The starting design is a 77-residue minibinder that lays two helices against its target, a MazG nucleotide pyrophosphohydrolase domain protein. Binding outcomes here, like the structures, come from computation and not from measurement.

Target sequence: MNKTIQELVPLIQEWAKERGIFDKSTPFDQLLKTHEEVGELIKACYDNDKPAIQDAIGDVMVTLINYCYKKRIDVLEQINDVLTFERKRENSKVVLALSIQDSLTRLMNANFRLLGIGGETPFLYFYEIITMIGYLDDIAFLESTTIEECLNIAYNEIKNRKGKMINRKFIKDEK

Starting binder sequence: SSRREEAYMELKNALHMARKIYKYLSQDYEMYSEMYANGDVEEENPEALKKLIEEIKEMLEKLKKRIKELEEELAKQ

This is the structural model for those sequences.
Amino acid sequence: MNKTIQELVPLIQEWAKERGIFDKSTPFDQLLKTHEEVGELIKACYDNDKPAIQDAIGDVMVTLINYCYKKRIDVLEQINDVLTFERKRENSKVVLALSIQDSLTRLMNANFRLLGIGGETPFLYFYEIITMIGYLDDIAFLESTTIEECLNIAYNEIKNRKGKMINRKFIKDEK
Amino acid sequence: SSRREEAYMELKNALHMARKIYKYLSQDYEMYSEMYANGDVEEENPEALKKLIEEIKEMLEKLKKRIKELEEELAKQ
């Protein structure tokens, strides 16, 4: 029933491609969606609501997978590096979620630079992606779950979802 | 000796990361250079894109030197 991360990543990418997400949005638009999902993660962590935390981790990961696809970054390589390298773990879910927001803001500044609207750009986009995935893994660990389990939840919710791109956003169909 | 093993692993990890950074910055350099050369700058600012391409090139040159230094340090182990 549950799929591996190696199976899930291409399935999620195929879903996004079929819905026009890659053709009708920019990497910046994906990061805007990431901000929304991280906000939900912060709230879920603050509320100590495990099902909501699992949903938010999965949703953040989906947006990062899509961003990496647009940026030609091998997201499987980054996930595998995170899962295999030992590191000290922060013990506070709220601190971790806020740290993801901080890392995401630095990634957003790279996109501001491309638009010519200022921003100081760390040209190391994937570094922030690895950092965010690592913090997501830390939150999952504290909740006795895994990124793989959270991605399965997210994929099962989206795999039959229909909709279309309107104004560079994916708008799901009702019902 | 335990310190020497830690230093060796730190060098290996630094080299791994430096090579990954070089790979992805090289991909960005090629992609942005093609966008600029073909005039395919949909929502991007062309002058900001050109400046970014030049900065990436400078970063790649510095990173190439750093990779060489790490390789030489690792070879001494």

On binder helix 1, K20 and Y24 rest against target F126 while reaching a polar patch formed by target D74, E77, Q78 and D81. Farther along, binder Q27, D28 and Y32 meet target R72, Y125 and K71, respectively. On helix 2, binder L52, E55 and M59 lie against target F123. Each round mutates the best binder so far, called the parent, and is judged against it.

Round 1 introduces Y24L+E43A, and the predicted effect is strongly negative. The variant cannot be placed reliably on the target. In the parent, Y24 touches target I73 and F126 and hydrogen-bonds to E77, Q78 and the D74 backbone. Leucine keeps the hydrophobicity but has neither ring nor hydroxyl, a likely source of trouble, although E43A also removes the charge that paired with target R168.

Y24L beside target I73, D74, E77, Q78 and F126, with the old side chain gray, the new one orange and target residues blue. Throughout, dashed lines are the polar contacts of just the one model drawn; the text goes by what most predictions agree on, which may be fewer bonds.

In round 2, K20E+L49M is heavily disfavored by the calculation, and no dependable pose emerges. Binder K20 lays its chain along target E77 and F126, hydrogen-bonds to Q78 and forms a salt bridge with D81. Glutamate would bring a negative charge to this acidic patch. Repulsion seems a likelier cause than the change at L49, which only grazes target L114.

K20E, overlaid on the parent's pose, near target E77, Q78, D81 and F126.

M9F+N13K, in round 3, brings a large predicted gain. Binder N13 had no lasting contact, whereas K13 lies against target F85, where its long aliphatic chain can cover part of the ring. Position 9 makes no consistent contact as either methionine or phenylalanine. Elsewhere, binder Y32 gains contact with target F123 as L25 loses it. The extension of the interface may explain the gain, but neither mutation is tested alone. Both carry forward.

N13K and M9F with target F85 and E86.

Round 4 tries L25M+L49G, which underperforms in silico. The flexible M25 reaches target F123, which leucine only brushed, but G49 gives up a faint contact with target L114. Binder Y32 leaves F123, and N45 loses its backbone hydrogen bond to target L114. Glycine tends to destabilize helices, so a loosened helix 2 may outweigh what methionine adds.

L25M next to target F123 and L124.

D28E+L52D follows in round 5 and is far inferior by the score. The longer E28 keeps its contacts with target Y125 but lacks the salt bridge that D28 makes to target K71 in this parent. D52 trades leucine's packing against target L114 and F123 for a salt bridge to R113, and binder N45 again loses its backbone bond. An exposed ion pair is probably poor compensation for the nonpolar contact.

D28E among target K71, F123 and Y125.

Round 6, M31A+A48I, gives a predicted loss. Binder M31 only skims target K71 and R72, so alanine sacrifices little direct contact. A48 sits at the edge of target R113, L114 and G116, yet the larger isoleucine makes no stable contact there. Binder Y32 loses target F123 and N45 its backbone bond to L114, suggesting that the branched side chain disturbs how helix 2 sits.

———

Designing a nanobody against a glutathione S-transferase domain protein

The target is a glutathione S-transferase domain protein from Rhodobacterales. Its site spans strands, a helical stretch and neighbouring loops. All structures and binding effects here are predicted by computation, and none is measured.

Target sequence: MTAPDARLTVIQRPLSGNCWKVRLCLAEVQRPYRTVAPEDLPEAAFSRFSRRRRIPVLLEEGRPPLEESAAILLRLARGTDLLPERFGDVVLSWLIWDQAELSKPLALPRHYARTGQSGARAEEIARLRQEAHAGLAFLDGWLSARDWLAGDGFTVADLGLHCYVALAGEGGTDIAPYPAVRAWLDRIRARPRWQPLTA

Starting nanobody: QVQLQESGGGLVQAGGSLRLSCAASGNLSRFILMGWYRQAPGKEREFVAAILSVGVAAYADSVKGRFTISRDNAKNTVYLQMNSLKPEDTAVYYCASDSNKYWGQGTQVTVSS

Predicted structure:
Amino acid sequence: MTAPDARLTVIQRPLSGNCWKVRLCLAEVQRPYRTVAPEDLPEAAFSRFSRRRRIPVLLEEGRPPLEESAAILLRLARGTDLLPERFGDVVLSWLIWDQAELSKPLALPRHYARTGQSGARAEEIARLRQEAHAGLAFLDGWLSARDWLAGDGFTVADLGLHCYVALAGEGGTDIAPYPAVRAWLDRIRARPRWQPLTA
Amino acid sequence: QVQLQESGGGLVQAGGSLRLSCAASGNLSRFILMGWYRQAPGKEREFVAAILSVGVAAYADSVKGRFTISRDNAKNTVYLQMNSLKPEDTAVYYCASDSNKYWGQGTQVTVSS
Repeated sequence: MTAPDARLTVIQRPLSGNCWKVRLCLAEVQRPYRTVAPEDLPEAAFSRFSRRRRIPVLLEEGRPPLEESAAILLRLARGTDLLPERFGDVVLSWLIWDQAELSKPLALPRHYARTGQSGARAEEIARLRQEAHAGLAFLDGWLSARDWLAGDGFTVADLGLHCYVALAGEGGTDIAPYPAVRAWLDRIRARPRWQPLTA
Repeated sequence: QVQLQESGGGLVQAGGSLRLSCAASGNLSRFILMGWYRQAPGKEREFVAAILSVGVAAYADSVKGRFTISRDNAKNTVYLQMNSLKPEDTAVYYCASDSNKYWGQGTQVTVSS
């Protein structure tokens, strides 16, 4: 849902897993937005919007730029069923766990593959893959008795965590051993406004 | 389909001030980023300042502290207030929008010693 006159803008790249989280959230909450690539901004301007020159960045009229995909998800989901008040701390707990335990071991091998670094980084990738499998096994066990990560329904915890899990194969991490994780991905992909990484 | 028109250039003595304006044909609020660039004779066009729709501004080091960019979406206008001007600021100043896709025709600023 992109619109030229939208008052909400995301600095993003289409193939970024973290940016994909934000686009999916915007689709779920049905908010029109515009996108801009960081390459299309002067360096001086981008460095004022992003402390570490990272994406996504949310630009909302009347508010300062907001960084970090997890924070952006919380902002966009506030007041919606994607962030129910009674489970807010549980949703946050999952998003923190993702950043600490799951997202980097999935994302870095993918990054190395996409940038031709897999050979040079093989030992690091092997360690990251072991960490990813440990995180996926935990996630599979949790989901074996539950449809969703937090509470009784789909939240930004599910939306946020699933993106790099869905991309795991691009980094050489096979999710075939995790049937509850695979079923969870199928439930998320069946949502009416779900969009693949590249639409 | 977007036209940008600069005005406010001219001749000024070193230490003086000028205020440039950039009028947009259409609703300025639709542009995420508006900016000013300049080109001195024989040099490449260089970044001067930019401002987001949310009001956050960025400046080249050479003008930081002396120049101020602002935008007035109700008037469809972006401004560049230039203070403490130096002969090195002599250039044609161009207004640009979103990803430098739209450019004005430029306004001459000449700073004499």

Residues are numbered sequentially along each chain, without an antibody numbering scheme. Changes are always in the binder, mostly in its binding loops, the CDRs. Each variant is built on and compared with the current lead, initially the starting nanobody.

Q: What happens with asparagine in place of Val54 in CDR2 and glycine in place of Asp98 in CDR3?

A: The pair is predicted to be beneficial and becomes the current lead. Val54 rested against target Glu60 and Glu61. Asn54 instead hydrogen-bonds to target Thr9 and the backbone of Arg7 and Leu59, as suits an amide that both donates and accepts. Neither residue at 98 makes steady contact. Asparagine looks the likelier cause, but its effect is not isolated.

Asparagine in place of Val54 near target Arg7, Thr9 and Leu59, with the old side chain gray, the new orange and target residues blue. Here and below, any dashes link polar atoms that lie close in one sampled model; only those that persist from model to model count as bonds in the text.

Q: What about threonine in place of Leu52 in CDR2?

———

What to work on
Among the entries above, find the line with "Residues are numbered" and the line with "Q: What about"; give again exactly these two lines and all lines between them.

Response box
Residues are numbered sequentially along each chain, without an antibody numbering scheme. Changes are always in the binder, mostly in its binding loops, the CDRs. Each variant is built on and compared with the current lead, initially the starting nanobody.

Q: What happens with asparagine in place of Val54 in CDR2 and glycine in place of Asp98 in CDR3?

A: The pair is predicted to be beneficial and becomes the current lead. Val54 rested against target Glu60 and Glu61. Asn54 instead hydrogen-bonds to target Thr9 and the backbone of Arg7 and Leu59, as suits an amide that both donates and accepts. Neither residue at 98 makes steady contact. Asparagine looks the likelier cause, but its effect is not isolated.

Asparagine in place of Val54 near target Arg7, Thr9 and Leu59, with the old side chain gray, the new orange and target residues blue. Here and below, any dashes link polar atoms that lie close in one sampled model; only those that persist from model to model count as bonds in the text.

Q: What about threonine in place of Leu52 in CDR2?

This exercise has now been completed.